Prompt »
Once you reach the line containing "## Round 2: K11R and A61K" in the entries below, write out that line and each one after it down to the line containing "Predicted affinity is", exactly and with nothing added.

[Dataset items]

= = = = =

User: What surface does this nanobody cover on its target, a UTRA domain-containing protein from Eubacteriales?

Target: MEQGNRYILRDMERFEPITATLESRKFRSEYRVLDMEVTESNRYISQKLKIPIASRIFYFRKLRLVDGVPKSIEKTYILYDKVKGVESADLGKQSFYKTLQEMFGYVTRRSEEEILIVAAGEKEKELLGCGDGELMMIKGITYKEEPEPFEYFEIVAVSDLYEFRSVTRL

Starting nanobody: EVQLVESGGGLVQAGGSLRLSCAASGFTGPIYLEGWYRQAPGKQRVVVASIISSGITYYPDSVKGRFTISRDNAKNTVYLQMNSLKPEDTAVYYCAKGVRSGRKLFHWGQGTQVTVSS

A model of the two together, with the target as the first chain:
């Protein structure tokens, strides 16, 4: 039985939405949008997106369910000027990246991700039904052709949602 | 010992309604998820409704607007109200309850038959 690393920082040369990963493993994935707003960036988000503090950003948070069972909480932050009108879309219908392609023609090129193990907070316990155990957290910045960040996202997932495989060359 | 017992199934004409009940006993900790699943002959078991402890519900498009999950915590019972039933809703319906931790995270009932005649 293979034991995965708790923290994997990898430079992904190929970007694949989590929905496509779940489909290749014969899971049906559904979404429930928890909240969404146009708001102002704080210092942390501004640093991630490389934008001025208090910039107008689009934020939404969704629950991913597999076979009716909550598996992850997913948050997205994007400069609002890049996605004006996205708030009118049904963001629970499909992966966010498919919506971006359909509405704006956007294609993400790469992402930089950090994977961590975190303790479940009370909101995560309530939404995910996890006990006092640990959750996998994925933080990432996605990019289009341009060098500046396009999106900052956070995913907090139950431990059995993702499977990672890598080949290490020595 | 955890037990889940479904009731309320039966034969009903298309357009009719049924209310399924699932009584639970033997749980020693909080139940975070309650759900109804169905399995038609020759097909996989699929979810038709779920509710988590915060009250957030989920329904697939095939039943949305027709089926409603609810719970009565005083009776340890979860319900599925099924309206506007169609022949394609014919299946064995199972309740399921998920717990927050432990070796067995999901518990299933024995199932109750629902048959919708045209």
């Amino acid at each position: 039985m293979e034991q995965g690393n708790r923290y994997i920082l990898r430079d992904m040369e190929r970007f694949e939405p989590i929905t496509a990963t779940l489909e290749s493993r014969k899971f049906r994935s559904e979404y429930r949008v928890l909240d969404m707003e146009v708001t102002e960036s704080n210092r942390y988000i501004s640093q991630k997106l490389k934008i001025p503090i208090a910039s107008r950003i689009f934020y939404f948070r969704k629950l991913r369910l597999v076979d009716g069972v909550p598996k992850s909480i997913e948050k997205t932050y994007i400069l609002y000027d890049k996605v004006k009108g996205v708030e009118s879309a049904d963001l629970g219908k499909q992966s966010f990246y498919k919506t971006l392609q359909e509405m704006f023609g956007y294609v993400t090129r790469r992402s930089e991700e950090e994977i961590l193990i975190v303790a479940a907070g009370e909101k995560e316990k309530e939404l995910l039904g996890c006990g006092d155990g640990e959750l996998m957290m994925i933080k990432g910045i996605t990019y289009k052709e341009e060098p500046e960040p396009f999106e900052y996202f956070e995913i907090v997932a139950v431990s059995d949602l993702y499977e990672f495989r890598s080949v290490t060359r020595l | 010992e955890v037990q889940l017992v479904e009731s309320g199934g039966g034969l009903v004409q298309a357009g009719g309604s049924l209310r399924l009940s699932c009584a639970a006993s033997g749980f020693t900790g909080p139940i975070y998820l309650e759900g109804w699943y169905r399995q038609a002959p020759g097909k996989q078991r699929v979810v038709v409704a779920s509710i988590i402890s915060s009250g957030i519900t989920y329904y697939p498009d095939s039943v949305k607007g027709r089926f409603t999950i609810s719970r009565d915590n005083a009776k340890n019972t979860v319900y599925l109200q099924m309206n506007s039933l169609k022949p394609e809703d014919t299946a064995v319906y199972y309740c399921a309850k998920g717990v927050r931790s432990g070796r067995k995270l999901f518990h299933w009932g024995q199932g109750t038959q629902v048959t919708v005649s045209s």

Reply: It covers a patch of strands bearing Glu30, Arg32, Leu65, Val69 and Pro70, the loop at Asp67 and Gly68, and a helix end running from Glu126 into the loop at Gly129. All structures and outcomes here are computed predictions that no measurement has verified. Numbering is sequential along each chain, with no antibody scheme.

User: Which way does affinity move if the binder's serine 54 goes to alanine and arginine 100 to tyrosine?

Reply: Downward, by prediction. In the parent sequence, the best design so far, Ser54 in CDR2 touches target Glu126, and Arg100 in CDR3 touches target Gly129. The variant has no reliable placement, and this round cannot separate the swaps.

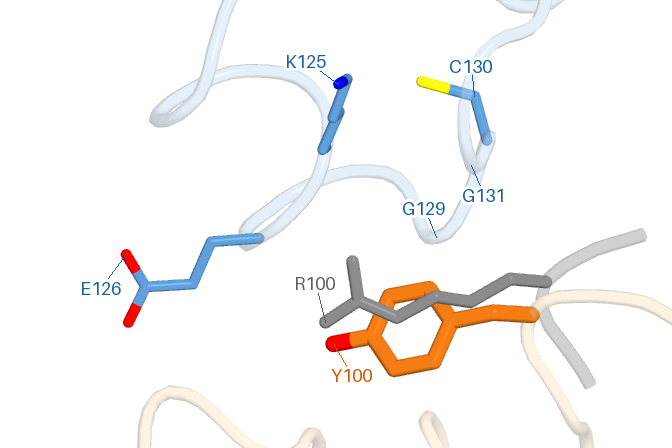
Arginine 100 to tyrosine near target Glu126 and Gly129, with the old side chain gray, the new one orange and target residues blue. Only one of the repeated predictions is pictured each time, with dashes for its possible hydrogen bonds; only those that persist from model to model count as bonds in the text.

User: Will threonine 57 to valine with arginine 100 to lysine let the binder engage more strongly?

= = = = =

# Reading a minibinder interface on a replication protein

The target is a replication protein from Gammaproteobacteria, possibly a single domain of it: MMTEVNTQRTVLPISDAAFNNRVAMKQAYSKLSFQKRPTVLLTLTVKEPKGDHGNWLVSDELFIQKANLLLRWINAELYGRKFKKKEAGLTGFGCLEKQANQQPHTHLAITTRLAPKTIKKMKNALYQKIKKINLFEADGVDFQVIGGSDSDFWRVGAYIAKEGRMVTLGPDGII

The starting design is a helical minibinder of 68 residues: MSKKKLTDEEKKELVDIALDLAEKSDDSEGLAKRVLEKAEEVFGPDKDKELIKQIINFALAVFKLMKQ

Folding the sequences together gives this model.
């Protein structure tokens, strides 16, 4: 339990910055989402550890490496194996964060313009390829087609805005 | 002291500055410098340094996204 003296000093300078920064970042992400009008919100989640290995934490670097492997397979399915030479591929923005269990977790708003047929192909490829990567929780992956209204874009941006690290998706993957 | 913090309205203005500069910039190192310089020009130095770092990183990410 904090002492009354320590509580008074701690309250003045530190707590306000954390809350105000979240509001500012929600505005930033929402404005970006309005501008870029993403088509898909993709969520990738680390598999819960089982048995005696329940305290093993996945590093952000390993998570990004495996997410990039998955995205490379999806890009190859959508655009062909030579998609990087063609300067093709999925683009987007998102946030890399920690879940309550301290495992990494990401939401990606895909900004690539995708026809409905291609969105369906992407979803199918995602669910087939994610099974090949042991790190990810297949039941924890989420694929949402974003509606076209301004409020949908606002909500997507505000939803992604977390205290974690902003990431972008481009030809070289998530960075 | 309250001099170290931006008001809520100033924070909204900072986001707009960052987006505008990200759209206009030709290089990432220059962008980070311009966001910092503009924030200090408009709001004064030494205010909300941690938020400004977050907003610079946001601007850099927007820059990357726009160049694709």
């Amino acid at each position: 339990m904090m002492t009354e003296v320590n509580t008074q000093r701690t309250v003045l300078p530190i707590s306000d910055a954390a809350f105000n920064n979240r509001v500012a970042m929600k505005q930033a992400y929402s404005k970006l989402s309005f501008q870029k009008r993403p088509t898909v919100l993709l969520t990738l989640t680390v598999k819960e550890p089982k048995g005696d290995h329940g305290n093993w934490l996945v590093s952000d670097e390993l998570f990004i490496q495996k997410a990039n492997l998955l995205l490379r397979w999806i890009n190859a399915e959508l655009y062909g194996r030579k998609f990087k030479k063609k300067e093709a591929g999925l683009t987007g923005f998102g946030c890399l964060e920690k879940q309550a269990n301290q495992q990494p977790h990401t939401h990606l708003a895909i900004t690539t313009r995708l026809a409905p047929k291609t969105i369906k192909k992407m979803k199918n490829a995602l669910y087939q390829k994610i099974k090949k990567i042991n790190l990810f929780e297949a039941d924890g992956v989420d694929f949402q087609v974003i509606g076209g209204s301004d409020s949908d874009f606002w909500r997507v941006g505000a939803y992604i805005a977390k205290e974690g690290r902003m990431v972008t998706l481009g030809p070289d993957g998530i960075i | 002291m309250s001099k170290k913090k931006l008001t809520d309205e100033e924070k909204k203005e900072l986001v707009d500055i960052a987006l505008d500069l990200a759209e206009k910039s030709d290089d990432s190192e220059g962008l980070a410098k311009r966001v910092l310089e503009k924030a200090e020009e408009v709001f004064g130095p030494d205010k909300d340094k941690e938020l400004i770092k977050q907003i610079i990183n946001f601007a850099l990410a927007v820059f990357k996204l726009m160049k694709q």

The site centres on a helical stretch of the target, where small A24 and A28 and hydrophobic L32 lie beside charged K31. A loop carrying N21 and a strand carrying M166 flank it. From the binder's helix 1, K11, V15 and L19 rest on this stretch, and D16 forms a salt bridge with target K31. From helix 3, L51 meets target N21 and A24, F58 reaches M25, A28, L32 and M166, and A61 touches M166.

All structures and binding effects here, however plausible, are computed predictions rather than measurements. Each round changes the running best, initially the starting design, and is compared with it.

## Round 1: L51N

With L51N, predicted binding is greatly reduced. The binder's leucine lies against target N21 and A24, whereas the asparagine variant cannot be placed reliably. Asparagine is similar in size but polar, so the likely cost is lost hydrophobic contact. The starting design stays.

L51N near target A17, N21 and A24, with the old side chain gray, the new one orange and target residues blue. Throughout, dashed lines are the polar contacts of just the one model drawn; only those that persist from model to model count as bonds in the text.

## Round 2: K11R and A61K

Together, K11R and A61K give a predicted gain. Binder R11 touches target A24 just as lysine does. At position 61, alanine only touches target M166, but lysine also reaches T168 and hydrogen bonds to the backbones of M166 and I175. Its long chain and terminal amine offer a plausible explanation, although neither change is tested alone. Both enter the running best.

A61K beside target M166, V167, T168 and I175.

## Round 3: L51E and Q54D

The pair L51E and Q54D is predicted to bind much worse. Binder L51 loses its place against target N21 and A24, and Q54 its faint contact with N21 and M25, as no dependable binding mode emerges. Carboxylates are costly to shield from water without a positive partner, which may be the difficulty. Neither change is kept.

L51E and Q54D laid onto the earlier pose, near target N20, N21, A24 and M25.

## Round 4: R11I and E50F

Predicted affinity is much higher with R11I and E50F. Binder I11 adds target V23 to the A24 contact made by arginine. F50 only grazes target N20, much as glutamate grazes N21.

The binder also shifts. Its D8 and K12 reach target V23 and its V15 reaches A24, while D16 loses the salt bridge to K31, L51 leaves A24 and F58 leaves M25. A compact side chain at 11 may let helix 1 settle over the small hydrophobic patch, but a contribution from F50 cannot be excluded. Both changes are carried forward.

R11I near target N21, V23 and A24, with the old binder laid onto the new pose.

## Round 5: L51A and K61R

= = = = =

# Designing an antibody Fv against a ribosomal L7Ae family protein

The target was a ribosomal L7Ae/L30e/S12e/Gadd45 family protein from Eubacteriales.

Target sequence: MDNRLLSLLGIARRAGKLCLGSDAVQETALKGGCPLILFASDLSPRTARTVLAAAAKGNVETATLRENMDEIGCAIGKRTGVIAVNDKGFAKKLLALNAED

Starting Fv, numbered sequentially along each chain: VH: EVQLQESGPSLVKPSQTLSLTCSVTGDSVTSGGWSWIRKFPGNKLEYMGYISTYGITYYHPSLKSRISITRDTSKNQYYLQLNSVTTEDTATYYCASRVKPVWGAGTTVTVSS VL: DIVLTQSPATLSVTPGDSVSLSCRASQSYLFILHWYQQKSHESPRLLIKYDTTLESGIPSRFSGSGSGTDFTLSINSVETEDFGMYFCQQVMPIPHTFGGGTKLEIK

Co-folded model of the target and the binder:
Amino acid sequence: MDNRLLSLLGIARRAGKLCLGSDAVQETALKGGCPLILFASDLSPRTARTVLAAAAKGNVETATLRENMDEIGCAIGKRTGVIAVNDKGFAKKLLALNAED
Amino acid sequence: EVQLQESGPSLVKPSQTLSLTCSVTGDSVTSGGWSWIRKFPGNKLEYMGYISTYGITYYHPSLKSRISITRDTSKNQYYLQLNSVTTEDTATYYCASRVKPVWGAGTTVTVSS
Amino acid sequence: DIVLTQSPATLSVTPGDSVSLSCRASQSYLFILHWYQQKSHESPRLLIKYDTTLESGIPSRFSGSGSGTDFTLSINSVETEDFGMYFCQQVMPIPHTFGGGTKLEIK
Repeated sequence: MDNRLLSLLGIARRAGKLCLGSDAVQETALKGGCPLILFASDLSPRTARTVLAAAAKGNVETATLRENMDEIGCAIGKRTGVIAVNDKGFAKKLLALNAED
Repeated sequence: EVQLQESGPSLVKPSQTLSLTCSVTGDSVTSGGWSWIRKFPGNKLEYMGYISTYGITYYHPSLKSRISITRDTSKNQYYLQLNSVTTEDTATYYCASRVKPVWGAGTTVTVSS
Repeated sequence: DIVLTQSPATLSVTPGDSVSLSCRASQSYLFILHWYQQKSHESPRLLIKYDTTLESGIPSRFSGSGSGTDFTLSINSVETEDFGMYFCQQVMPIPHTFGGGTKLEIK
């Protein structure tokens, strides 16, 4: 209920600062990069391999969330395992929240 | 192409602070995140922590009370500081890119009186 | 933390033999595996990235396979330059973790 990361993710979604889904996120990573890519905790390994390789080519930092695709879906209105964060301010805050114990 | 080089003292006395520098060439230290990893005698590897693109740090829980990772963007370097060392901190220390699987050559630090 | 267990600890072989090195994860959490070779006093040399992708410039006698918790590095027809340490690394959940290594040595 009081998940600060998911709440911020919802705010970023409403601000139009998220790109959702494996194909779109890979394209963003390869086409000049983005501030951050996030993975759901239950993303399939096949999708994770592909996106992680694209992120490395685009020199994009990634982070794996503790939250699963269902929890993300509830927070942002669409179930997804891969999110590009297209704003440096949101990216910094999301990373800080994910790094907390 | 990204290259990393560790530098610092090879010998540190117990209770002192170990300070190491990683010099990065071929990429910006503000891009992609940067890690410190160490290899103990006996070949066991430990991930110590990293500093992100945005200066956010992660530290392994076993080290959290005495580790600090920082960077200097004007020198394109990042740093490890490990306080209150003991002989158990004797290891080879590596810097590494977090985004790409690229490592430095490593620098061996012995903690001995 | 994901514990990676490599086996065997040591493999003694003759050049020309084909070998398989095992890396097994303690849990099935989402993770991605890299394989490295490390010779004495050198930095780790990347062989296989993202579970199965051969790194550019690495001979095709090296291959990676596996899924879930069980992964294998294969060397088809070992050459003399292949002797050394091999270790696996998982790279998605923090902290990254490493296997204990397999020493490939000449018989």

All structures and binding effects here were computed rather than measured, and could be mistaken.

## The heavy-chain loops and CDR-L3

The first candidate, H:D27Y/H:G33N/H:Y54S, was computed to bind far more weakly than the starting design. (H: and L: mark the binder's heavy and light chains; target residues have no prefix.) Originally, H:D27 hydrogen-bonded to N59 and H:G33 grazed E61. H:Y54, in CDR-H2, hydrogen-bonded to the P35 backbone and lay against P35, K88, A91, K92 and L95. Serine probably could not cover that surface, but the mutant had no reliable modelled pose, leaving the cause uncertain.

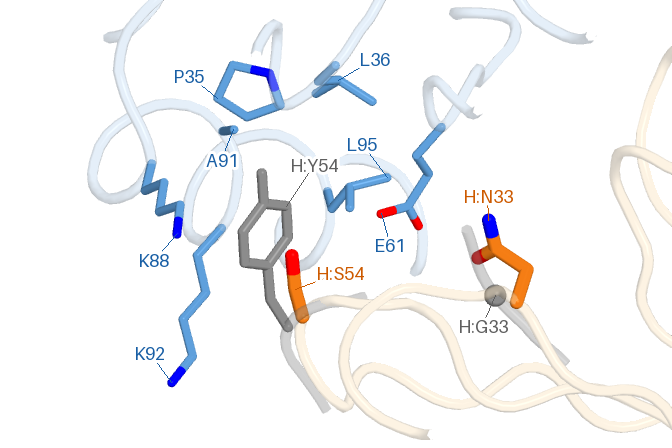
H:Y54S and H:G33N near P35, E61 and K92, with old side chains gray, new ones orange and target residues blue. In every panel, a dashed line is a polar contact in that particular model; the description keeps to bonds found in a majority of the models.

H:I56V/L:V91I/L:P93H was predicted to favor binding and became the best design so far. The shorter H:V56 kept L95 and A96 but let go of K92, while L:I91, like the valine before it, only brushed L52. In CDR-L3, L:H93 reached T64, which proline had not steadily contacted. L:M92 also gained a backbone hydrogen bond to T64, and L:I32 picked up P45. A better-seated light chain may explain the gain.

= = = = =

Exercise output »
## Round 2: K11R and A61K

Together, K11R and A61K give a predicted gain. Binder R11 touches target A24 just as lysine does. At position 61, alanine only touches target M166, but lysine also reaches T168 and hydrogen bonds to the backbones of M166 and I175. Its long chain and terminal amine offer a plausible explanation, although neither change is tested alone. Both enter the running best.

A61K beside target M166, V167, T168 and I175.

## Round 3: L51E and Q54D

The pair L51E and Q54D is predicted to bind much worse. Binder L51 loses its place against target N21 and A24, and Q54 its faint contact with N21 and M25, as no dependable binding mode emerges. Carboxylates are costly to shield from water without a positive partner, which may be the difficulty. Neither change is kept.

L51E and Q54D laid onto the earlier pose, near target N20, N21, A24 and M25.

## Round 4: R11I and E50F

Predicted affinity is much higher with R11I and E50F. Binder I11 adds target V23 to the A24 contact made by arginine. F50 only grazes target N20, much as glutamate grazes N21.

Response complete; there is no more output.